* _REQUIRED WORK_: Using the records that follow, tally the lines containing the word "acid" and state only the count.

(Data items)
· · · · · · ·
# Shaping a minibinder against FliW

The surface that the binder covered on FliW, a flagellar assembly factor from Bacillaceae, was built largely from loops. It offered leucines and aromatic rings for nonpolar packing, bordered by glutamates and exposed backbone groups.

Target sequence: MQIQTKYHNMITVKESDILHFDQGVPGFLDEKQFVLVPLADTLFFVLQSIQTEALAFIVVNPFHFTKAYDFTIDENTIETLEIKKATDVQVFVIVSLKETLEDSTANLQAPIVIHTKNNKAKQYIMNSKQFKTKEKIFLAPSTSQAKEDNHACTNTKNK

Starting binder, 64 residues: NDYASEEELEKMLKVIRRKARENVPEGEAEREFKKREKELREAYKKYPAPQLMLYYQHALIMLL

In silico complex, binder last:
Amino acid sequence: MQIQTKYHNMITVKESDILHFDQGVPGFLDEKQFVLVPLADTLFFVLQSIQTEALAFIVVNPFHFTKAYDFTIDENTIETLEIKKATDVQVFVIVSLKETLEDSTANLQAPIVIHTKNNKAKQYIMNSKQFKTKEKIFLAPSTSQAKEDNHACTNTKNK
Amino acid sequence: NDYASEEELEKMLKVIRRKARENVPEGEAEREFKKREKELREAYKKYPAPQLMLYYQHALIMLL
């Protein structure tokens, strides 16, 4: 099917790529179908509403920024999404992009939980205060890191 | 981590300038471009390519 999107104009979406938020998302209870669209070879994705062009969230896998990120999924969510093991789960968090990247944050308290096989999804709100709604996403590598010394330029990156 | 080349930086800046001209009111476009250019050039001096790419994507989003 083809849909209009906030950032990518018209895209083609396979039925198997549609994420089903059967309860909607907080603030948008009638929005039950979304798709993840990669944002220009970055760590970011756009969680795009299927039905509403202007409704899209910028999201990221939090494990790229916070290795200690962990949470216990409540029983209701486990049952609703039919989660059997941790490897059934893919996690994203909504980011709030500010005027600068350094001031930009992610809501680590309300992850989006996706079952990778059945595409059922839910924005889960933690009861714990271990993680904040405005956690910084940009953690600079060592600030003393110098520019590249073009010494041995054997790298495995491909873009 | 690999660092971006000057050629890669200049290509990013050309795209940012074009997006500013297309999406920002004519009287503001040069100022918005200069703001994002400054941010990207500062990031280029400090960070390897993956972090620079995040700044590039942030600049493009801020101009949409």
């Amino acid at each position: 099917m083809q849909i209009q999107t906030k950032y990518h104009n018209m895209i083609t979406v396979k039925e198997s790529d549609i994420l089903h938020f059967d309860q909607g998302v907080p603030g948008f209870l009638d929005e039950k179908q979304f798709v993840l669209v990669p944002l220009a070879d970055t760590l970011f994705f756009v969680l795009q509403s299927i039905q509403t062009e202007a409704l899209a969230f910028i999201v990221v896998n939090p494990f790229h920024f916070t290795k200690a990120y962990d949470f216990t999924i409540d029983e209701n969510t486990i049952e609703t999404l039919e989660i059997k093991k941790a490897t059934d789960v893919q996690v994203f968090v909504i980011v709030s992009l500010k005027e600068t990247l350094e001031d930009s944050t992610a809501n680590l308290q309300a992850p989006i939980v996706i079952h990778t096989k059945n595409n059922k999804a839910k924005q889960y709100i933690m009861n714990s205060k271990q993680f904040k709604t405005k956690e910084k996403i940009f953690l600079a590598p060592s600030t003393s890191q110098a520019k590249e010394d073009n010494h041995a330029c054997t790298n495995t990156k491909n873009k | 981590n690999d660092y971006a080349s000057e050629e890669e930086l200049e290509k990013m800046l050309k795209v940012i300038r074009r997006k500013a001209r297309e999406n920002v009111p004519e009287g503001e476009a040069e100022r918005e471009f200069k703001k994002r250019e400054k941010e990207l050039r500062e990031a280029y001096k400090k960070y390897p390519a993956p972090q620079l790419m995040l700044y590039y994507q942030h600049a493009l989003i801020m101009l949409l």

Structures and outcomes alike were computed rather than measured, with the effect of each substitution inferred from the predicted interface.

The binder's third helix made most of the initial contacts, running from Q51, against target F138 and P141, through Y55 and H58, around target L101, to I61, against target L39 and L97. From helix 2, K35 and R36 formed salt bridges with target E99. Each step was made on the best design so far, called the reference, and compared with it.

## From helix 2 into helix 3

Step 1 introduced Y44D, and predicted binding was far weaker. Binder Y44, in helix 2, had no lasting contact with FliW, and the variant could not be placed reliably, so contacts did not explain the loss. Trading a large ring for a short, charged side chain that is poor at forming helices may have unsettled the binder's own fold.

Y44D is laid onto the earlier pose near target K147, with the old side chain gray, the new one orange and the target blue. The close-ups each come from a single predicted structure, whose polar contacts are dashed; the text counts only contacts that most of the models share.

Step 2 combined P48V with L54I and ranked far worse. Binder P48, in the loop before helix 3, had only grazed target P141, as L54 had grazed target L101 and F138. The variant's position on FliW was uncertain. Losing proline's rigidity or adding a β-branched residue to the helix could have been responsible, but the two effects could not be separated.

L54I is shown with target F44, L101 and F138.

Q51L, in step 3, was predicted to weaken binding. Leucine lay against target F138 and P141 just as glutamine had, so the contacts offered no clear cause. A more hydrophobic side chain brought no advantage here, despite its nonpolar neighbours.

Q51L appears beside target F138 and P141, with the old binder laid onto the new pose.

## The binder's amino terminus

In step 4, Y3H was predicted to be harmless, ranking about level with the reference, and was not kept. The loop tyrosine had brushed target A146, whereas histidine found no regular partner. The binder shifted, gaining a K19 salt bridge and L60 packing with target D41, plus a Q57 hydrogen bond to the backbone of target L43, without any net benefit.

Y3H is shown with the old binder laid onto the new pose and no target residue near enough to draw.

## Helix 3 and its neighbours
· · · · · · ·
* _ANSWER BOX_: 3